We see her in a teaching role, working at a high school. It's unclear if she still yearns for glory, if she still feels herself reaching for something she'll never attain. The moment when John gets permission to have a sleepover at a friend's house really stuck out to me, because John says "I love you" to his mother, and she doesn't say it back, instead responding to ask him how the play was, seeking external validation for her talents. It paints the picture of a woman who is doing what she can to protect her child, but who never actually wanted motherhood, never mind single motherhood, to be thrust upon her.

And Barry...

Barry won, but he's dead so he doesn't know. Barry got that fantasy reputation, he got absolved of his sins as he requested from God, he got buried with full honors, he got lionized and glorified in film. He wanted to be an actor so he could shape the story of himself, and now somebody else has shaped it quite conveniently for him. That scene we saw of him sitting on the porch swing telling his son about his heroism in the war, that's what Barry was after. He was after someone, somewhere, telling him that he wasn't to blame for his own actions. The whole damn show, he ran from people who tried to tell him to own up. He tried to buy Cousineau's forgiveness, he exploited Sally's own shit to get what he wanted, which was a role as a family man with a wife and son.
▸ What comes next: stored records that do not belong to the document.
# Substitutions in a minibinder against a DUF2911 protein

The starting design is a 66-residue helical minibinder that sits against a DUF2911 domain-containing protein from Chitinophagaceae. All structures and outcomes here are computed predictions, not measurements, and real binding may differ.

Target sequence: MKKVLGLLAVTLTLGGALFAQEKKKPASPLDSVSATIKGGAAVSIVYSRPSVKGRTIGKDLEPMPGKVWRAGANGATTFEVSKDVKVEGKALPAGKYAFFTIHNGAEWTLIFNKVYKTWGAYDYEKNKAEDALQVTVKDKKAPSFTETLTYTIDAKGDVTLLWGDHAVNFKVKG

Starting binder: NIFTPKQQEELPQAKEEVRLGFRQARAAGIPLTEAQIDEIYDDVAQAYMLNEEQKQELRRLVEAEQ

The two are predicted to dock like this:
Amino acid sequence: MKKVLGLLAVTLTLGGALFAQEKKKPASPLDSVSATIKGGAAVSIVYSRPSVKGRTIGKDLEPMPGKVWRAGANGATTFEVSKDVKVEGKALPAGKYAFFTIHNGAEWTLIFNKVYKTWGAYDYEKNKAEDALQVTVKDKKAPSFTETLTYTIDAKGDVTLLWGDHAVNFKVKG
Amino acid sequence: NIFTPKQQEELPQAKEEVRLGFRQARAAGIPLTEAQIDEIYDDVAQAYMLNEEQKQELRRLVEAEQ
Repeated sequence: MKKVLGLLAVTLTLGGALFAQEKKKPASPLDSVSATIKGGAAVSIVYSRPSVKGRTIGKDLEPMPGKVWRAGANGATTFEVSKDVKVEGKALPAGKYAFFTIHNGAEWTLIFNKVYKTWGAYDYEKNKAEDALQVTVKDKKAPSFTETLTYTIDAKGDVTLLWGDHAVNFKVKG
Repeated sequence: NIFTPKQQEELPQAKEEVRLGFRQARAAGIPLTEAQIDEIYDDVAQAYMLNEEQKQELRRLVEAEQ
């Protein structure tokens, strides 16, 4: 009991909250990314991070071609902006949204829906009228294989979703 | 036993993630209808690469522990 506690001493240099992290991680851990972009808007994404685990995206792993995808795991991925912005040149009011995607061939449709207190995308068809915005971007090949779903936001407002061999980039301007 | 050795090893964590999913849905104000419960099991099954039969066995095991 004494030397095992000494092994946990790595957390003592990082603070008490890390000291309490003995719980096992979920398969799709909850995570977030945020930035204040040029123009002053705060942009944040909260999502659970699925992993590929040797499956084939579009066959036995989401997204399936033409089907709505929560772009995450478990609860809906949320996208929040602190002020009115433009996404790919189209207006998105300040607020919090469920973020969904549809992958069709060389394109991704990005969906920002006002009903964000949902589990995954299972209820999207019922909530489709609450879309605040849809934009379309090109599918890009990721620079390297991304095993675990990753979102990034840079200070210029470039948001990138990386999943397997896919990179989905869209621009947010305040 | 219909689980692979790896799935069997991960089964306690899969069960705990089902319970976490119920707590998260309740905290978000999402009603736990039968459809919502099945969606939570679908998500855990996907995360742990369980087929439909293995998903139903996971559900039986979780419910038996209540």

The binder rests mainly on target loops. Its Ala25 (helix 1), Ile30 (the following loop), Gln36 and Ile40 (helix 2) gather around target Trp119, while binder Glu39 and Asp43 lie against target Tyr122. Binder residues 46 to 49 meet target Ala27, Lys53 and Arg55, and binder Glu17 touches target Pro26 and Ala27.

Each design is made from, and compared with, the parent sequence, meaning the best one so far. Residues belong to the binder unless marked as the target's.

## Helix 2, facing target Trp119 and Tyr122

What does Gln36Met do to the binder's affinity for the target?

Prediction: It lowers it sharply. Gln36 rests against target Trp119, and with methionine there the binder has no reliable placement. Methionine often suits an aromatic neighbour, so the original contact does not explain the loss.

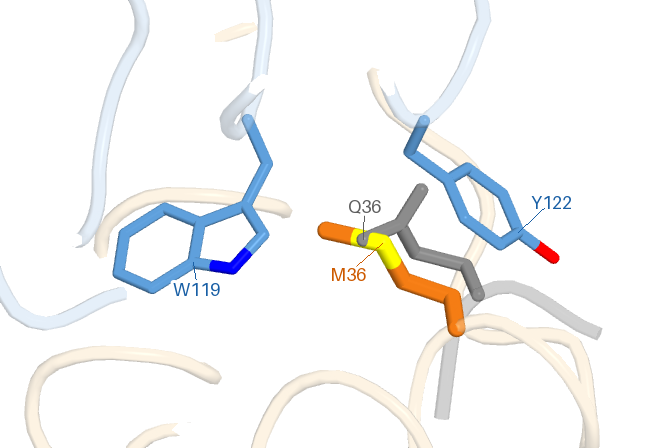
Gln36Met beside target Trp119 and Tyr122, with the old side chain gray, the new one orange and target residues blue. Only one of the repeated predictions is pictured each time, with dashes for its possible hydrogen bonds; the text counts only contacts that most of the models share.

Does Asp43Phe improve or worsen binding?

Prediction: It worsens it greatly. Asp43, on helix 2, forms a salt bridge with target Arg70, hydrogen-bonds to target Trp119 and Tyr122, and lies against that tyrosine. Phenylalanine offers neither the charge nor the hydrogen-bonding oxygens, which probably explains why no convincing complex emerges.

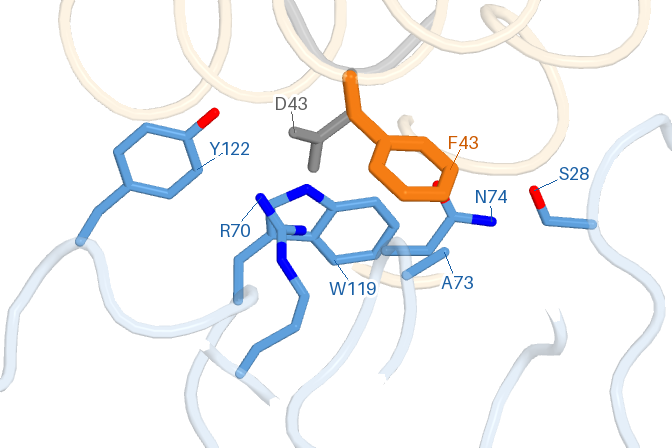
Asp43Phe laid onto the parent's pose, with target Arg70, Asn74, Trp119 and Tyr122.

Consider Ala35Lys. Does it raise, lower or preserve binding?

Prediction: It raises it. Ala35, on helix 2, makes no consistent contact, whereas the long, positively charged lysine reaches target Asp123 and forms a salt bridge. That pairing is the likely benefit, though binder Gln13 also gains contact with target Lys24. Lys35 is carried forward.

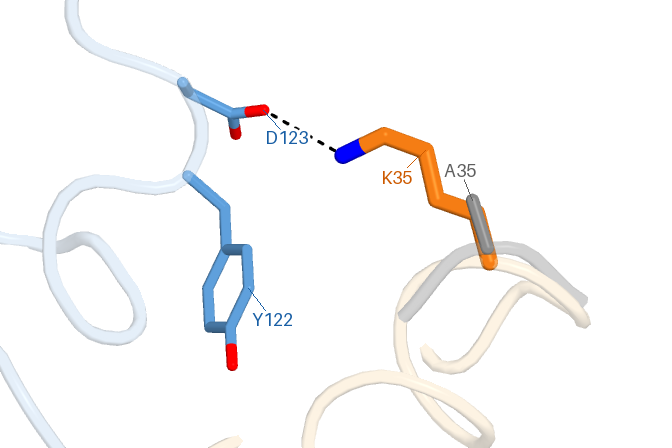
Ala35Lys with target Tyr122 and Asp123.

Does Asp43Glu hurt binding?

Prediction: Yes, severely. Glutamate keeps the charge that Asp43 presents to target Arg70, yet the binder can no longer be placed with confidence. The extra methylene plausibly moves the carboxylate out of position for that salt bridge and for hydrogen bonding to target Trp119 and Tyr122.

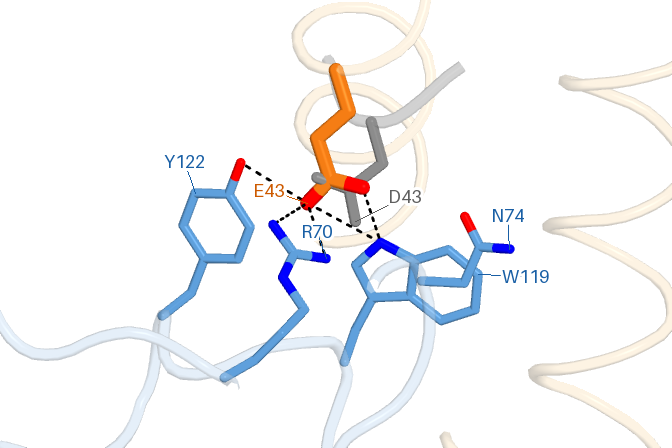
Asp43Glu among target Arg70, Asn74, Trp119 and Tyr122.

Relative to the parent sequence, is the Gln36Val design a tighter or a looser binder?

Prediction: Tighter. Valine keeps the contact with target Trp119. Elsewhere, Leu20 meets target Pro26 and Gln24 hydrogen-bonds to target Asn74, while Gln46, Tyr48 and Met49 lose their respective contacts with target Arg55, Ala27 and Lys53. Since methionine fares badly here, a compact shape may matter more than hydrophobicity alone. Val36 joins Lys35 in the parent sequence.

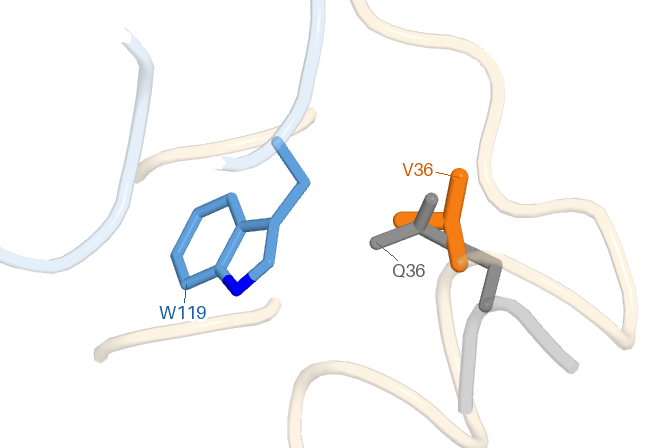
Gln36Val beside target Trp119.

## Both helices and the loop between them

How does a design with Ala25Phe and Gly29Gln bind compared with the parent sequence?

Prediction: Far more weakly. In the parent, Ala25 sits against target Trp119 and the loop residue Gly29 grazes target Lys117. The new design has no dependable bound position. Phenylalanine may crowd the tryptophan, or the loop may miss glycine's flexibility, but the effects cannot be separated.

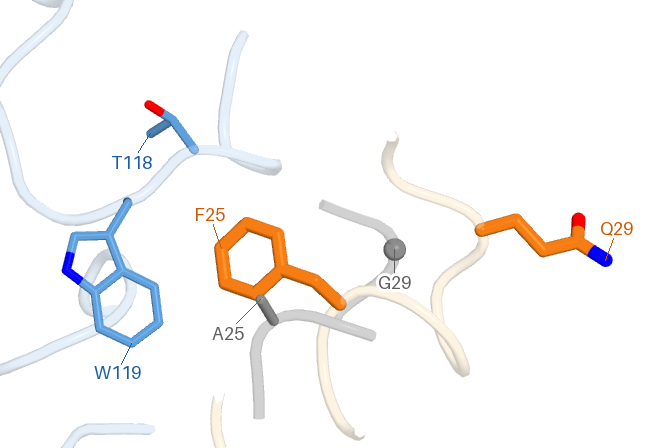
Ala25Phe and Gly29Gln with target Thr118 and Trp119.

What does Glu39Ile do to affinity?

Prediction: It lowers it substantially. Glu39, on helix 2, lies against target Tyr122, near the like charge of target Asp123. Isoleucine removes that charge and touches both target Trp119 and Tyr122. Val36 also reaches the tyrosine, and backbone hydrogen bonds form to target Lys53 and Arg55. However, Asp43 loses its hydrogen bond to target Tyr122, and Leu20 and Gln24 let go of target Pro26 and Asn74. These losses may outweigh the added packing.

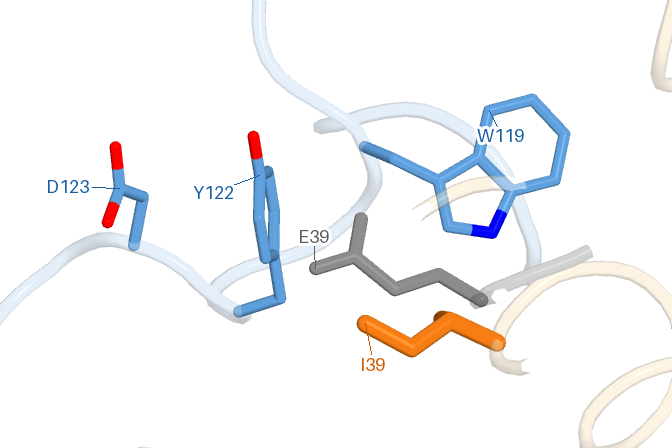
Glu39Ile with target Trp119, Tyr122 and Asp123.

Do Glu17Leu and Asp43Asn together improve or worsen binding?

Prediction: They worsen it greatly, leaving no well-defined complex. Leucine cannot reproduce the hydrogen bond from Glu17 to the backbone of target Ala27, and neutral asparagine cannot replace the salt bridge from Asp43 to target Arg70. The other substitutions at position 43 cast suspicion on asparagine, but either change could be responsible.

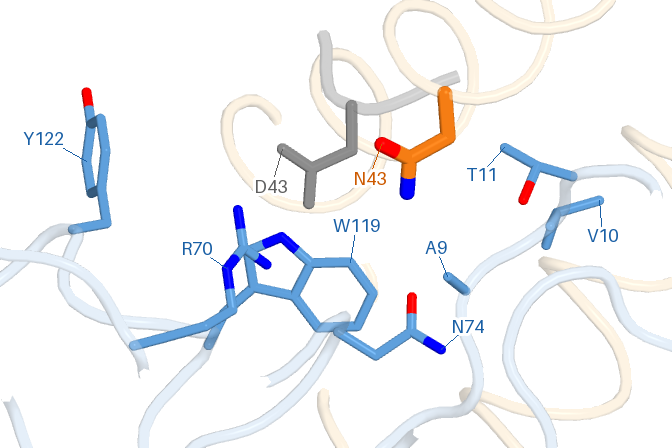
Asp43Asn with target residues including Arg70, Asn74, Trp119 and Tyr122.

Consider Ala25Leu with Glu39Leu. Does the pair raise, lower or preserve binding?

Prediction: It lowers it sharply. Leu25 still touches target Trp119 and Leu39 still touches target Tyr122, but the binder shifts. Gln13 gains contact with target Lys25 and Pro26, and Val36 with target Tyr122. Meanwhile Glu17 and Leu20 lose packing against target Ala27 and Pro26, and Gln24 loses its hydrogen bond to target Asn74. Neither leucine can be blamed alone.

And then Sally leaves him, taking John with him, and Barry has a moment where he says he'll turn himself in. It seems like he means it. We've seen him on the cusp of feeling full guilt and responsibility for what he's done in the past, but this is the real deal. And then he gets shot and killed by Gene Cousineau. He's remembered the way he wants to be remembered, but what does it matter?

God, the shot of Cousineau sitting down on his couch while dead Barry sits in the armchair... that was chilling. That's going to stick with me for a long time.

We get our final dose of... can you call it comedy? At the very end, as we watch John getting to see snippets of the movie made about his father's heroic life and tragic death at the hand of the villainous Gene Cousineau. It's a terrible, wooden movie full of god-awful writing and cheesy performances, bizarre and ridiculous and telling a story that bears no resemblance to reality, while using almost identical scene setups and scenarios in certain key spots, to drive home how the narrative was able to get twisted in such a way.

The best part, the most on-the-nose thing, was having Barry give the MacBeth speech in the movie. "Told by an idiot, full of sound and fury, signifying nothing." INDEED. That's indeed the whole damn thing, isn't it???

That shot of John smiling at the movie before it cuts to black is also going to haunt me. He is reassured by this. By his father the hero, his father the victim. Never the bad guy. Barry is immortalized in the very lack of accountability that he always sought, and now we have to wonder what John is walking away from this movie with. A belief that everything his father did was actually okay, because Hollywood tells him so? Potential future alienation from his mother, if Sally dares try to be honest about their past, as she was during that brief moment in which they were Hank's hostages? Ultimately, Barry leaving a son behind in his death was such an important thematic element in this show, because it makes us question which cycles might possibly be broken, and which will continue from here.

This is a brilliant episode of a brilliant show. I'm astounded.

10/10

And to wrap up my over-all feelings on Barry... honestly, this show doesn't really have any major missteps. The things I didn't love about it where personal preference things, mostly around the actual treatment of Hollywood, which sometimes felt like the Whole Point and I was missing something, and other times felt like set dressing I couldn't quite understand. This is a show about the narrative, about how we shape the stories (and lies) we tell to ourselves and to others. I think it succeeds on every possible front when it comes to exploring that theme, and the writing is incredible, the performances brilliant. This gets pretty damn close to a perfect score from me, y'all.